Через неделю опять пришли Толик и Сашок. Стоял теплый осенний полдень. Балконная дверь была открыта. Они сидели за низеньким столиком и пили. Толик жаловался, что солнце бьет прямо в комнату, а снимать при таком освещении плохо. Лариса встала, чтобы задернуть штору. Потом Катя увидела остекленевшие глаза Толика, который сидел лицом к балкону. А потом услышала страшный крик, раздавшийся внизу, во дворе…
Машина Толика стояла у подъезда, с другой стороны дома. Через несколько минут они уже мчались в сторону центра.
Катя сидела в маленьком нижнем баре гостиницы «Октябрьская». Она решила, что завтра сбежит. Ее мечты давно рухнули. Закончить жизнь, как Лариса, она не хотела. Пусть уж лучше нищета и Саратов. Она сбежит без паспорта. Скажет в милиции, что потеряла. В Саратове Вячеслав Егорович ее не найдет. Даже с его возможностями. А паспорт? Он же у них, и в нем штамп о саратовской прописке! Слезы безостановочно катились по Катиному лицу.

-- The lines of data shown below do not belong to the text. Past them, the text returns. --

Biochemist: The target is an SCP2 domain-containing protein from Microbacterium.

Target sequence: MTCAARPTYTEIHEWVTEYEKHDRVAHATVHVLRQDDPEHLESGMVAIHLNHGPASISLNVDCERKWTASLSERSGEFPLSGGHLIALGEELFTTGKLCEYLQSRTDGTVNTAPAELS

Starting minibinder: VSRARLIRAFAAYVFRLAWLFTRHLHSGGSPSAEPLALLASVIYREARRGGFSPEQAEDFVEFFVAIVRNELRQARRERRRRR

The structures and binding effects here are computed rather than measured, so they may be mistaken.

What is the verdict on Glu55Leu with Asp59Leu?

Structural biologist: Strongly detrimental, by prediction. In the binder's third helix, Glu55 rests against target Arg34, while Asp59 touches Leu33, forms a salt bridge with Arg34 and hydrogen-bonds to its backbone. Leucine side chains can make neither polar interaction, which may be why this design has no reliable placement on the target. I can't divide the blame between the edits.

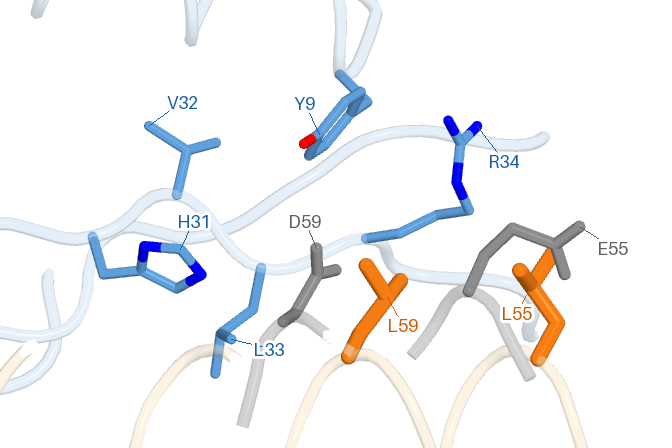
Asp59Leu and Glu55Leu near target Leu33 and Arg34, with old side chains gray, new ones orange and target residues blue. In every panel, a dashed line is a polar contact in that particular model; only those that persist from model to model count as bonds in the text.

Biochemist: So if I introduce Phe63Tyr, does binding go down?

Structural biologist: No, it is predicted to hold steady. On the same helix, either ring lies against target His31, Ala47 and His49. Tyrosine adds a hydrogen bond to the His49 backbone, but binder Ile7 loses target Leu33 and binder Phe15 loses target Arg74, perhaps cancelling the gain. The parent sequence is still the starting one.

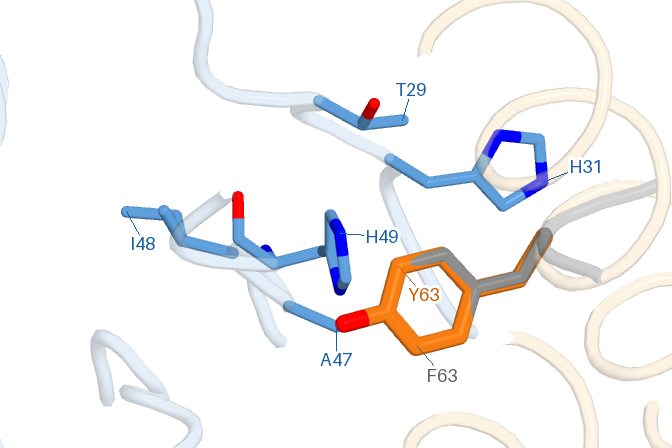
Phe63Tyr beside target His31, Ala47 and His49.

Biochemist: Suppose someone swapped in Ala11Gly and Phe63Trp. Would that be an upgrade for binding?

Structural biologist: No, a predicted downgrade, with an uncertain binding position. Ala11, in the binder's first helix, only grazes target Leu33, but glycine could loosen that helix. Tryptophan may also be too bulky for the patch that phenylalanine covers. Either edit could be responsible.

Она сидела, глядя в чашечку с кофе. Кофе было черным и горьким, как ее теперешняя жизнь.
– Наверно, вы нуждаетесь в помощи?
Мужчина говорил на плохом английском, но как-то знакомо интонируя речь. Катя отрицательно мотнула головой. Общаться ей ни с кем не хотелось.
– У прекрасной сеньориты проблемы?
Катя вздрогнула, сразу все поняв про его интонации:
– Тенго ун диа компликадо, но мас[1],– вырвалось у нее почти машинально, и она посмотрела на незнакомца снизу вверх своими прозрачно-голубыми, с темным ободком вокруг радужки глазами.